Hola en mi caro,
Hoy es un día donde desearía que mi español era más competente. En las Cataratas del Niágara como la persona blanca token, me he sentido un poco en la parte exterior de la mayoría que había dicho. Mientras que Melissa es muy amable, especialmente cuando miro en total confusión, me siento como si impongo. Quizás la principal razón que me gustaría que poder hablar con más fluidez es Maria. Así que le agradezco. Tal vez sea porque he sido hecho más consciente; Quizás sea porque voy a pasar más tiempo con el Galáns; Tal vez es porque estoy viendo a la gente que me importa mucho, que estoy más emocionalmente afectado. Okay, back to English.
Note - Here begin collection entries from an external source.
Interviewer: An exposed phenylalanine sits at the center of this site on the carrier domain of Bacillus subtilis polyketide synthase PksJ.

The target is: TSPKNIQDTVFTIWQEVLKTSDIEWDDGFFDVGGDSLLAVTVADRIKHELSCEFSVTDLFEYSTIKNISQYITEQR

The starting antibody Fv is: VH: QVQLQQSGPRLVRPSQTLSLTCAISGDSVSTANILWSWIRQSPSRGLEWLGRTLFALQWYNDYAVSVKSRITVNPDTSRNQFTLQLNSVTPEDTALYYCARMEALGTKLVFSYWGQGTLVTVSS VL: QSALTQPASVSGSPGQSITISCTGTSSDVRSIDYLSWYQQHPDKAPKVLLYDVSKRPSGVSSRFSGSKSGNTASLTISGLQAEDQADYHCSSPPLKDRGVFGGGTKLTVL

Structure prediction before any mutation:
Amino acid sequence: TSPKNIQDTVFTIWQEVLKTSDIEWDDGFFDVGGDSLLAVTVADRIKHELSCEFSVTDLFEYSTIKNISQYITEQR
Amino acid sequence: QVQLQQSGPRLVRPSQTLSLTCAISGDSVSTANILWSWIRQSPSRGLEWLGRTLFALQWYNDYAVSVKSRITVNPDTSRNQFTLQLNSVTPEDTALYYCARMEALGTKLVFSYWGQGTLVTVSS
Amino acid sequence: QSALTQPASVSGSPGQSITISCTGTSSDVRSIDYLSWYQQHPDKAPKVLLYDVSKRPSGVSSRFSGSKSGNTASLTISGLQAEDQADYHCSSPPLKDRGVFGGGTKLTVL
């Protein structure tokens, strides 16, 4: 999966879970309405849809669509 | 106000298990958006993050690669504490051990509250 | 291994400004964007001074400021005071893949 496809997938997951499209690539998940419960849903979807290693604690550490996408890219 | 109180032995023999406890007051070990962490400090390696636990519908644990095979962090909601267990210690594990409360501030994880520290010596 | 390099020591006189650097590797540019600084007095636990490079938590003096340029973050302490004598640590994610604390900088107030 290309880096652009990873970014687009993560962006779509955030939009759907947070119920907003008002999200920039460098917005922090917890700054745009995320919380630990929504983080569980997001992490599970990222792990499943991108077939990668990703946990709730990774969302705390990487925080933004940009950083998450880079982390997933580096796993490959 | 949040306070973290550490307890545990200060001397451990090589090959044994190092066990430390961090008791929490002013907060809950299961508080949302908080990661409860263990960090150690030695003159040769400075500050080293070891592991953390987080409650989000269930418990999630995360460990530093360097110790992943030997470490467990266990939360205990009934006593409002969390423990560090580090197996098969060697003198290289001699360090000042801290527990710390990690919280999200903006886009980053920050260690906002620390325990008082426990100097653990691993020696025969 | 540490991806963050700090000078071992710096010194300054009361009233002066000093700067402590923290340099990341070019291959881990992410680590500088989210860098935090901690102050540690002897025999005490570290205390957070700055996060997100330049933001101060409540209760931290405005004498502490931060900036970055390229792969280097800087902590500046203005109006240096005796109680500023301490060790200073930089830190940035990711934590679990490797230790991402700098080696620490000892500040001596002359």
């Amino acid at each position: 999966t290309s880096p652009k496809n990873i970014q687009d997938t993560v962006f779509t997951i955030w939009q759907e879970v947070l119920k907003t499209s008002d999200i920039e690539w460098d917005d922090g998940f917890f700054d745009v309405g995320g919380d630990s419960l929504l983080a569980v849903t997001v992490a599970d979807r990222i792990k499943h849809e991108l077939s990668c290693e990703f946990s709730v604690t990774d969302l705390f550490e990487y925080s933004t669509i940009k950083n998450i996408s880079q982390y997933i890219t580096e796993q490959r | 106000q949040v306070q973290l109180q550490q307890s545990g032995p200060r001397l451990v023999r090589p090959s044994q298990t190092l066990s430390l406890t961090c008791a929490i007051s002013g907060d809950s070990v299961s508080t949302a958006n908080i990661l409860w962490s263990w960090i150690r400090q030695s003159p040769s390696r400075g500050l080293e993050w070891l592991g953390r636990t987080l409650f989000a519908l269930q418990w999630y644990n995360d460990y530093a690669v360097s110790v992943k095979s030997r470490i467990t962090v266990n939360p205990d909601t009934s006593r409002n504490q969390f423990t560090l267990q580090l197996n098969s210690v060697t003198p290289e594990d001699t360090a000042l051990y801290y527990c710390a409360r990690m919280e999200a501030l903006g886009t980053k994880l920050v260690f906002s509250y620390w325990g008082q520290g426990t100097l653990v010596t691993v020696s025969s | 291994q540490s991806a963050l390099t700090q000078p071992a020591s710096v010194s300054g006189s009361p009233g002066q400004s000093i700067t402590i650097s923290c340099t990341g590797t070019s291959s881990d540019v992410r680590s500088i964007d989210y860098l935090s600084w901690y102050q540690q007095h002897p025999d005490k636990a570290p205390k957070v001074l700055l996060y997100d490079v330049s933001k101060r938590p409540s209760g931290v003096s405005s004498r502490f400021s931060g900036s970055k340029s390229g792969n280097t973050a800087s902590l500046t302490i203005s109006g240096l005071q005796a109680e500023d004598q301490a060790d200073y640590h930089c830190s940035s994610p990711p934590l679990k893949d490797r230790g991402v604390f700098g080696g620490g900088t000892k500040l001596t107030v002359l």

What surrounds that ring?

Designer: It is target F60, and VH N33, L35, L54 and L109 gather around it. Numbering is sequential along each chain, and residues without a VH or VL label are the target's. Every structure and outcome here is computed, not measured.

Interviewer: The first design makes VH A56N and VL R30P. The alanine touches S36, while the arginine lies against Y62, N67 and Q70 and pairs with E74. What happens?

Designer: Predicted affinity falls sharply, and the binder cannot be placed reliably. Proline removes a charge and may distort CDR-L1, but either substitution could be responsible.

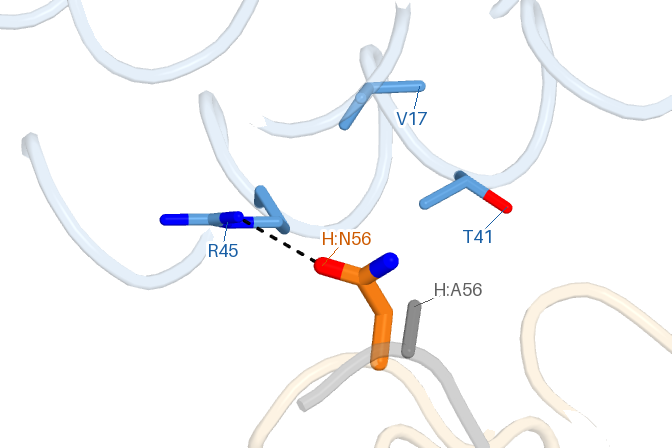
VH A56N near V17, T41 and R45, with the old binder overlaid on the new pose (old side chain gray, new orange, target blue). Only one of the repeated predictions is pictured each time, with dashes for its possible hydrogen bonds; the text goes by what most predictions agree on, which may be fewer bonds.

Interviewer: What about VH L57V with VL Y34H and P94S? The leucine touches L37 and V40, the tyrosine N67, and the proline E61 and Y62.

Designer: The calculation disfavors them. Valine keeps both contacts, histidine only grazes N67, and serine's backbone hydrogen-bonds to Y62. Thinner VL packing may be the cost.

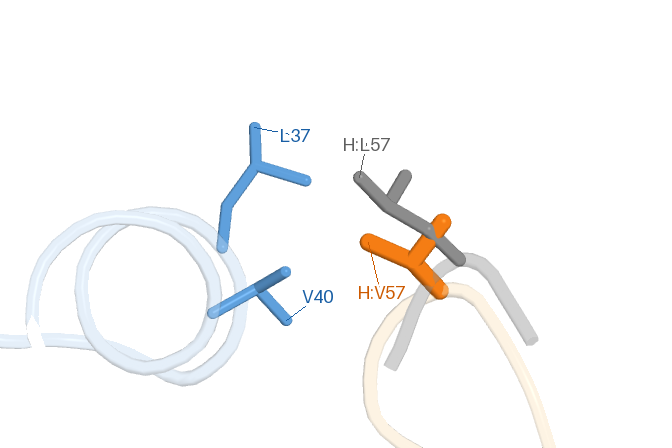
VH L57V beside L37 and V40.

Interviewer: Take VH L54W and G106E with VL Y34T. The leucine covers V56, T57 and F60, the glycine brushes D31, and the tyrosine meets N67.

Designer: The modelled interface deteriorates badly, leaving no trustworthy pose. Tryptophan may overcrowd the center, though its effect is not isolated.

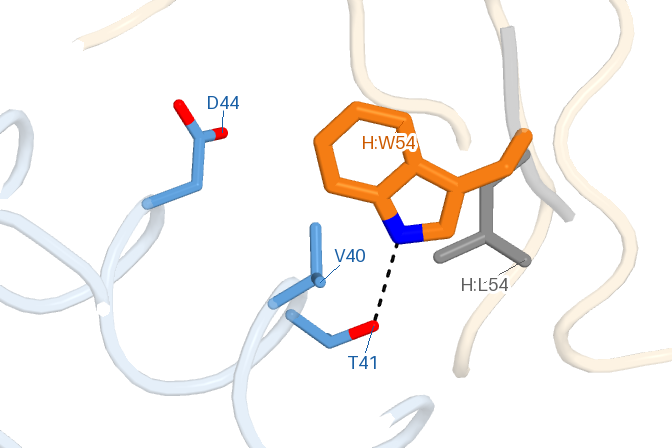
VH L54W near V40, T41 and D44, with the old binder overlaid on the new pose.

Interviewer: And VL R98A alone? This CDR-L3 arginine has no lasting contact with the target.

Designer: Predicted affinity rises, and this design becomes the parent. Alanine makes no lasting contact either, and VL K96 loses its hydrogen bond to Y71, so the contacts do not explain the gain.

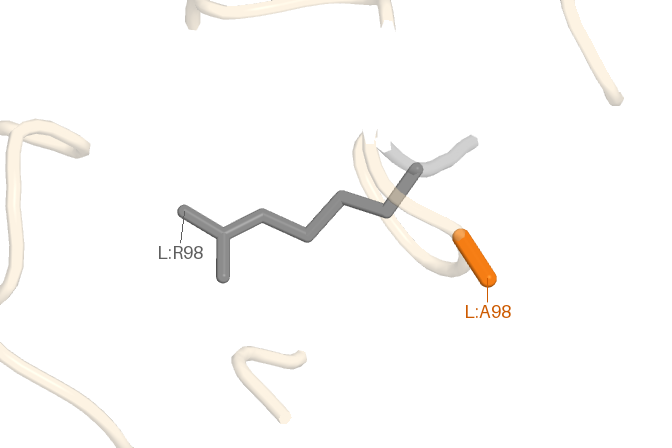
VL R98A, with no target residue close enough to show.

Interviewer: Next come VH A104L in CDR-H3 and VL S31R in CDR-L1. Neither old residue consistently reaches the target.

I also think I see a different reaction based on both the relative “darkness” of one’s skin. For instance, Melissa and her father are significantly different and darker than her mother. However, I think gender and size also contribute. I decided to merely observe and tuck things away today. It has been a very nice 24 hours plus. There were a number of firsts for me: it is the first time I have ever been to Niagara Falls; it was the first time I was ever denied access into a country (that is a story for another time); it was the first time I have ever been in a Hard Rock Cafe. I was actually speechless looking at the falls. I was hit headlong by the reality of our post-911 world. I know it exists, but I have now experienced the stark black and white of borders and allowing people in, or out, for that matter. Going to the Hard Rock Cafe was enjoyable and the memorabilia was pretty impressive. The food was good too.
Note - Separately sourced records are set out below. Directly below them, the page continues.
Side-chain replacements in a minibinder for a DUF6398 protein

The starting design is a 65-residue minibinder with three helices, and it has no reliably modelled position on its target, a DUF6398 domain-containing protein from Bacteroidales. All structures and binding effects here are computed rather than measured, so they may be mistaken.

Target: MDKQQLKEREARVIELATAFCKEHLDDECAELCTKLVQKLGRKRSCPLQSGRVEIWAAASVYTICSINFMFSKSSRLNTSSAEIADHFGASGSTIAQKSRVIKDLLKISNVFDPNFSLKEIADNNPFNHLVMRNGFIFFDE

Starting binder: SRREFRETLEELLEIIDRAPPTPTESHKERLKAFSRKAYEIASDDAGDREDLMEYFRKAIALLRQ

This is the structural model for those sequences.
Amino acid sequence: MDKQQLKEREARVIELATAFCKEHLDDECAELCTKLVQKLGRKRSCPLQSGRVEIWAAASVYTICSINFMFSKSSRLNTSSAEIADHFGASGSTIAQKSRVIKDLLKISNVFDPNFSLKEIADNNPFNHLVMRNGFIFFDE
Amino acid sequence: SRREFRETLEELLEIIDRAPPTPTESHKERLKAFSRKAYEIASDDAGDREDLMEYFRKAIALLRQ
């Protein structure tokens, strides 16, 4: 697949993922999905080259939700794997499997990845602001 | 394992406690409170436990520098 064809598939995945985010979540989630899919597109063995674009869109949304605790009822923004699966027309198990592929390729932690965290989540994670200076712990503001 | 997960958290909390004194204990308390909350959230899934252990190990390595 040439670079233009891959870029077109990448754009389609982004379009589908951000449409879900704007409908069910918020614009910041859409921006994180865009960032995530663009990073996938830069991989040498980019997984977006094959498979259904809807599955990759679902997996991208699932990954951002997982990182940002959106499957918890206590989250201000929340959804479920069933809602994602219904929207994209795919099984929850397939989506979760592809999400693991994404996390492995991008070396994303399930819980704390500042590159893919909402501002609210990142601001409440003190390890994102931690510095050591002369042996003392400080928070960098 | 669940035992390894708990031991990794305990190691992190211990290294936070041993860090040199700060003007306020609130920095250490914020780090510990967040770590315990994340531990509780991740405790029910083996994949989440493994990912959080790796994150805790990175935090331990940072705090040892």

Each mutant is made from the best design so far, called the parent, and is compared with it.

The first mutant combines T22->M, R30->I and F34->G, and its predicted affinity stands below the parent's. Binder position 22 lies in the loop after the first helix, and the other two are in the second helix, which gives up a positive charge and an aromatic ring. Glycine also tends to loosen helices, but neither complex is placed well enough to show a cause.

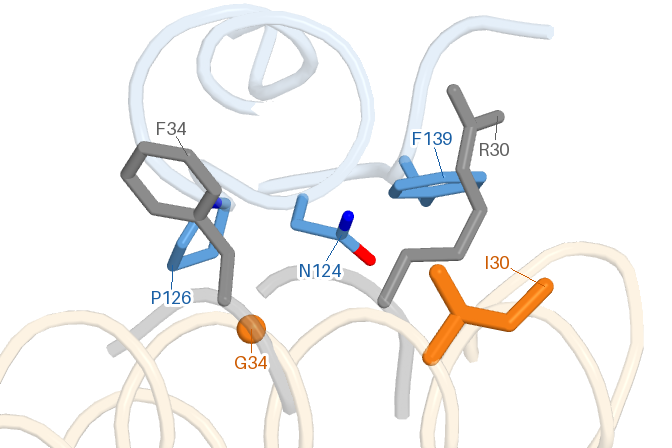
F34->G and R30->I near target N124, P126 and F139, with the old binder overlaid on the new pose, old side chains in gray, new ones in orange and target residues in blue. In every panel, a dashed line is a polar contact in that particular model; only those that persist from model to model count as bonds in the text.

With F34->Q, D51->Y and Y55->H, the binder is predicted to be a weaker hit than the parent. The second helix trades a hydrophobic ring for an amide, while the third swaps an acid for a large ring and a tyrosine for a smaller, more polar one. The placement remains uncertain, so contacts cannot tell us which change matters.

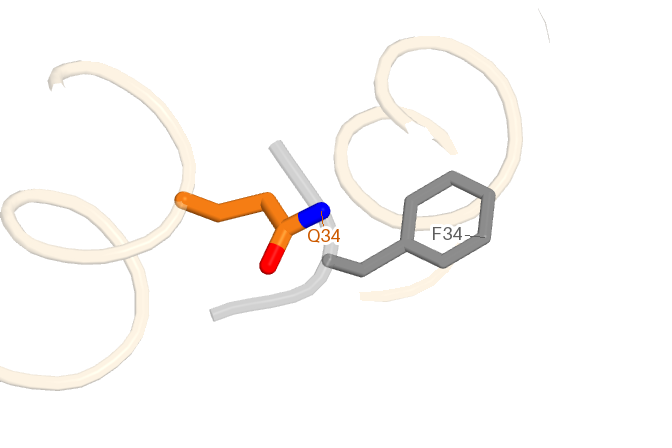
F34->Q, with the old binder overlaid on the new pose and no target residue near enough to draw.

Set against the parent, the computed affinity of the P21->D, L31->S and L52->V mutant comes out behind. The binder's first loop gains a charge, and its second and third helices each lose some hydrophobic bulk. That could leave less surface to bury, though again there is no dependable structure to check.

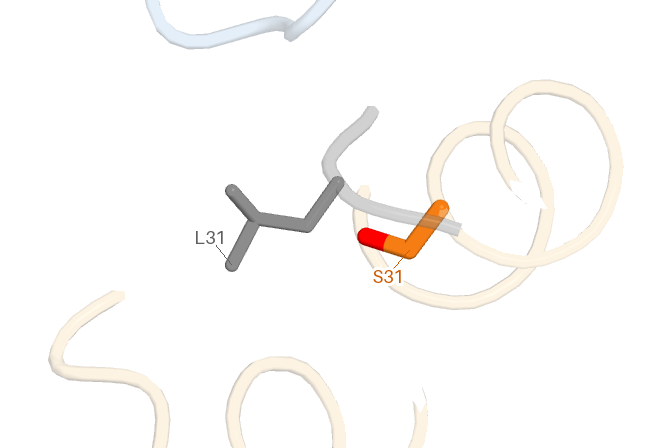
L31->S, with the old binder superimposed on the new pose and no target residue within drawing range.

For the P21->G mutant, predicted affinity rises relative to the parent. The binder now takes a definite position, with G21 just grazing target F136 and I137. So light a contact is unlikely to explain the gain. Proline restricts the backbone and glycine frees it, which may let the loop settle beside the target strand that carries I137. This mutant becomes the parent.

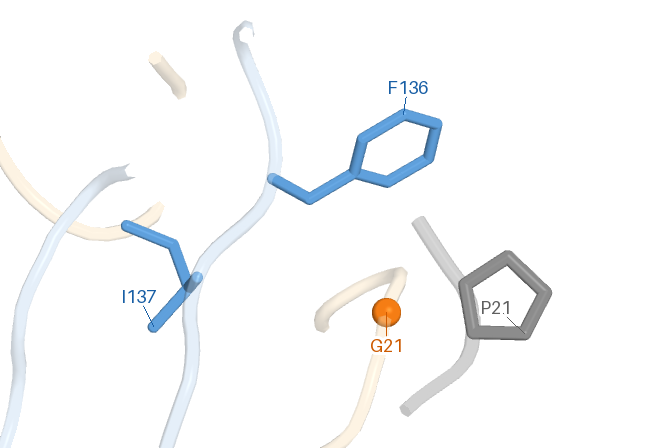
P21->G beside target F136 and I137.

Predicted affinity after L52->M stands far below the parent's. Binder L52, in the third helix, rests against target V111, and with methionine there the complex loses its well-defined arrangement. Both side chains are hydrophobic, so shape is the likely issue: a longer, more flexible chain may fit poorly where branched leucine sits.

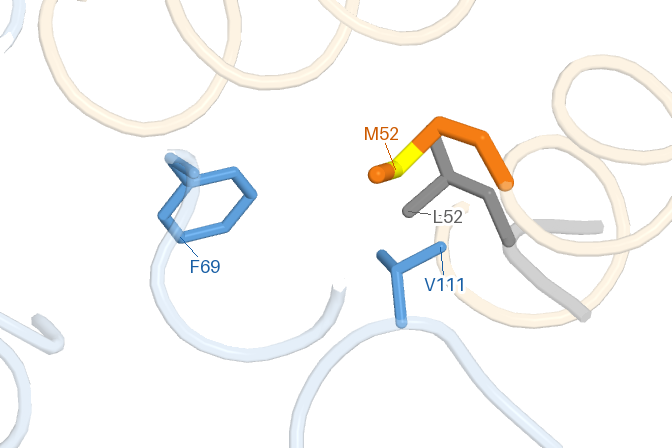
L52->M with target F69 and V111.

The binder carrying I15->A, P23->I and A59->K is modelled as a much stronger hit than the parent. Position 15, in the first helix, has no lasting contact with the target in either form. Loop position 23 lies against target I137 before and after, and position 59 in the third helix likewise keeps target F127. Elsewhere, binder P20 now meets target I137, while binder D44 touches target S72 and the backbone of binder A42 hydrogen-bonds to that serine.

At this point we are on our way home and probably a little over an hour away from Bloomsburg. Will still go back to Hazleton, but I think I will go back to Bloomsburg and do some work in my office. I need to finish some tweaking of my documents and get things off to duplicating. I will be glad when it is December and all things are decided. While I do expect a positive result, I am at the point any decision would be welcome. What I mean is just knowing. It is sort of how I go about most things. Knowing is always better. It is always interesting to me that while we get away from things life continues on. While we might try to put it aside, it is not always easy for me to do so, particularly during the year. I intentionally cut back on some busy work during the semester for this year, but I am still feeling a bit swamped. I think it is because I have attempted to balance a modicum of a personal life with the world of the university. Sometimes I am more successful than other times. There are moments that I struggle with the consequences of decisions, but that is normal.
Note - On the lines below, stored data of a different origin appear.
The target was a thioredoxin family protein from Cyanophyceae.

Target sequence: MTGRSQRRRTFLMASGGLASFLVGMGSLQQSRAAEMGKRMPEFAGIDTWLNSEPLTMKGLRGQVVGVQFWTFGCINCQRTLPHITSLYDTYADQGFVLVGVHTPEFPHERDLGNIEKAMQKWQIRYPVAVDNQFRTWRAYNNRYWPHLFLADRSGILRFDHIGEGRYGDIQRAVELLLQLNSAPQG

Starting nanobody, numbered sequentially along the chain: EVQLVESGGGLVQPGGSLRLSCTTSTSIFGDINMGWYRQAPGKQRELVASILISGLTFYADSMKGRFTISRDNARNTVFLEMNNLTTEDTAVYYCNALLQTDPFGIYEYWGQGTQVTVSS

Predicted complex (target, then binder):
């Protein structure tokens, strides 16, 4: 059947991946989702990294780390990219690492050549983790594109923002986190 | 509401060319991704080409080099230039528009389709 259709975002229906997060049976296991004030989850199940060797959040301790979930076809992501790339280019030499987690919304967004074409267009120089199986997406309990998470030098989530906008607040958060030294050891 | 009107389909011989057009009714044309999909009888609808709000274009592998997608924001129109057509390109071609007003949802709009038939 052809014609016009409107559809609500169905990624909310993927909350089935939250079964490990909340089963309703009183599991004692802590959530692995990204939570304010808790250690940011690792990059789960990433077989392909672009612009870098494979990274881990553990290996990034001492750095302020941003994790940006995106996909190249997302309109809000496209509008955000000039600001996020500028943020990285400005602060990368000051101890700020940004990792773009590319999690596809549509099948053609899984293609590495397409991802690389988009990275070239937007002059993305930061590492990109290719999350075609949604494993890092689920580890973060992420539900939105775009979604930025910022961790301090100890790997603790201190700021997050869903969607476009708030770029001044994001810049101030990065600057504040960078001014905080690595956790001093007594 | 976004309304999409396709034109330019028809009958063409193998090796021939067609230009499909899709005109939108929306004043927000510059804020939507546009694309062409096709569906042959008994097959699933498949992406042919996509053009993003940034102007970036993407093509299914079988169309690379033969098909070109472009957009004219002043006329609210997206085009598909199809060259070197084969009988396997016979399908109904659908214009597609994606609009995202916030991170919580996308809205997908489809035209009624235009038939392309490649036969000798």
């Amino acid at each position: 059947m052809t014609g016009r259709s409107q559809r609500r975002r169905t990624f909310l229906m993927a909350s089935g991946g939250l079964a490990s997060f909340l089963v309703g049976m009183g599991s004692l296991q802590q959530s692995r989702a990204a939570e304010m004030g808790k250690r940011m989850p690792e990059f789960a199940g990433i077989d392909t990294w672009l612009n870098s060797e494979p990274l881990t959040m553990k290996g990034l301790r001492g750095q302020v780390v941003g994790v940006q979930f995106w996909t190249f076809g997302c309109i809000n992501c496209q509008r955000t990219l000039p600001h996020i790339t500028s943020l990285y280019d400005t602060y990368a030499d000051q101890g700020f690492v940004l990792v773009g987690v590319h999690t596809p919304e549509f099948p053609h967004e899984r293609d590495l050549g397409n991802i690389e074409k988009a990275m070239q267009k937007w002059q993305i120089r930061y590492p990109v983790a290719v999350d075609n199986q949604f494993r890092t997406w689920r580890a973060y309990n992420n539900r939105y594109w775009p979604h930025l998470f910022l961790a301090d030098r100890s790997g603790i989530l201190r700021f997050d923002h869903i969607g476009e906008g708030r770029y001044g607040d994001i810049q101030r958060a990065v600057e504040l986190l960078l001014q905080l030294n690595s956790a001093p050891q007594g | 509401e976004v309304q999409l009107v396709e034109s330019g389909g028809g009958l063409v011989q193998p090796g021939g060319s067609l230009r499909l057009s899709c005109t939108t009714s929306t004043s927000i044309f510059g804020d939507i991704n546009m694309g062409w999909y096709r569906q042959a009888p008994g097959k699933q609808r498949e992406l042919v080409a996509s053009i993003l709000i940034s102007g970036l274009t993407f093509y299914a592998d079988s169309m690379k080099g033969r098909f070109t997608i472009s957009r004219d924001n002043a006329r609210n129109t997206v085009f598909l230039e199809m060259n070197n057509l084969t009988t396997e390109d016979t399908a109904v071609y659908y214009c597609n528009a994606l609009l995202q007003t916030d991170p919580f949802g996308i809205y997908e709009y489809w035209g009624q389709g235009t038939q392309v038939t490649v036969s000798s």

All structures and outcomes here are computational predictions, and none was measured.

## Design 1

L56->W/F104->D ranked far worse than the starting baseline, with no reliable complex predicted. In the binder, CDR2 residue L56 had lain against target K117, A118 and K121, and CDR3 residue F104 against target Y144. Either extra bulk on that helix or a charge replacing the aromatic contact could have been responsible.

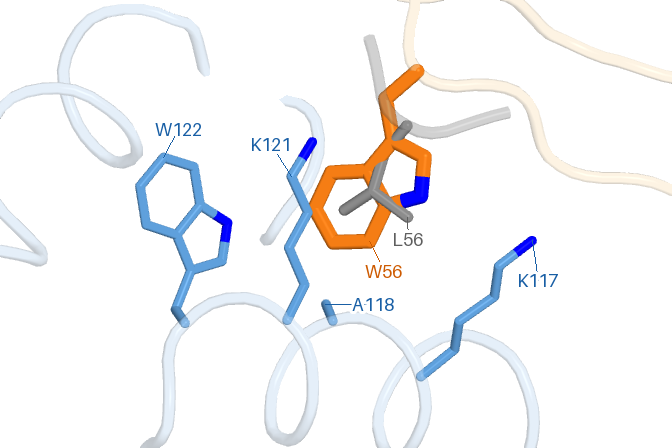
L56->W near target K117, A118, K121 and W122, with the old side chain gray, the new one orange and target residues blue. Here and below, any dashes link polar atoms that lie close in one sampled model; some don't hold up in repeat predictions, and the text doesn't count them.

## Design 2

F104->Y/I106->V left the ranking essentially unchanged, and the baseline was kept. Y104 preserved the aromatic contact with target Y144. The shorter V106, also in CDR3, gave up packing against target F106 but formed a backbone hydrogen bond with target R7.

I think the larger battle I have taken on is taking more of a toll than I would like to believe. As I sit here in the car the various parts of my body that seem to be unhappy are more numerous than the fingers on one of my hands. My legs seem to cramp easier; headaches last for days now; and pains in my lower abdomen seem to be a constant companion. I am seriously sick to my stomach, but am not sure why. I am pretty sure being in the car is not helping, but one cannot get home “I dream of Jeanie”-style. I know I am dating myself on that comment. I think it will probably be a bit of a long night. I was planning to stay in Hazleton, but I detest being sick and even more so around others, so I am going to “gut” it out (pun intended) and make it home. Not the way I want to finish the day and I feel badly for the Galáns. They are such amazing people. It is interesting how my views seem to evolve. I so appreciate what they have as a family. It is not a perfect family, but there is no such thing. It is a family of five amazing people, each in their own way and I have been blessed by each of them, but together there are few words that could adequately explain what they bring in total to my life. I am not sure I have it figured out myself at this point. What I do know is when I consider what has happened since Jordan first crossed the threshold into my class, my life has been a series of learning events. I am so much more reflective, caring, inspired, and hopeful because of them. Contrary to the day, I am healthier and will continue to be so because of their wisdom and influence. It is surely been the best birthday celebration of my life. Finally getting settled last night to the initial walk around the falls this morning. The boat ride and watching Maria in her water poncho was a highlight of the day. Being under the Horseshoe Falls is an unbelievable experience. Merely having dinner with Melissa, Maria, and José is a gift. Well . . . I am home and I will call it a night.
Thank you for celebrating my birthday! To the rest, thank you for reading.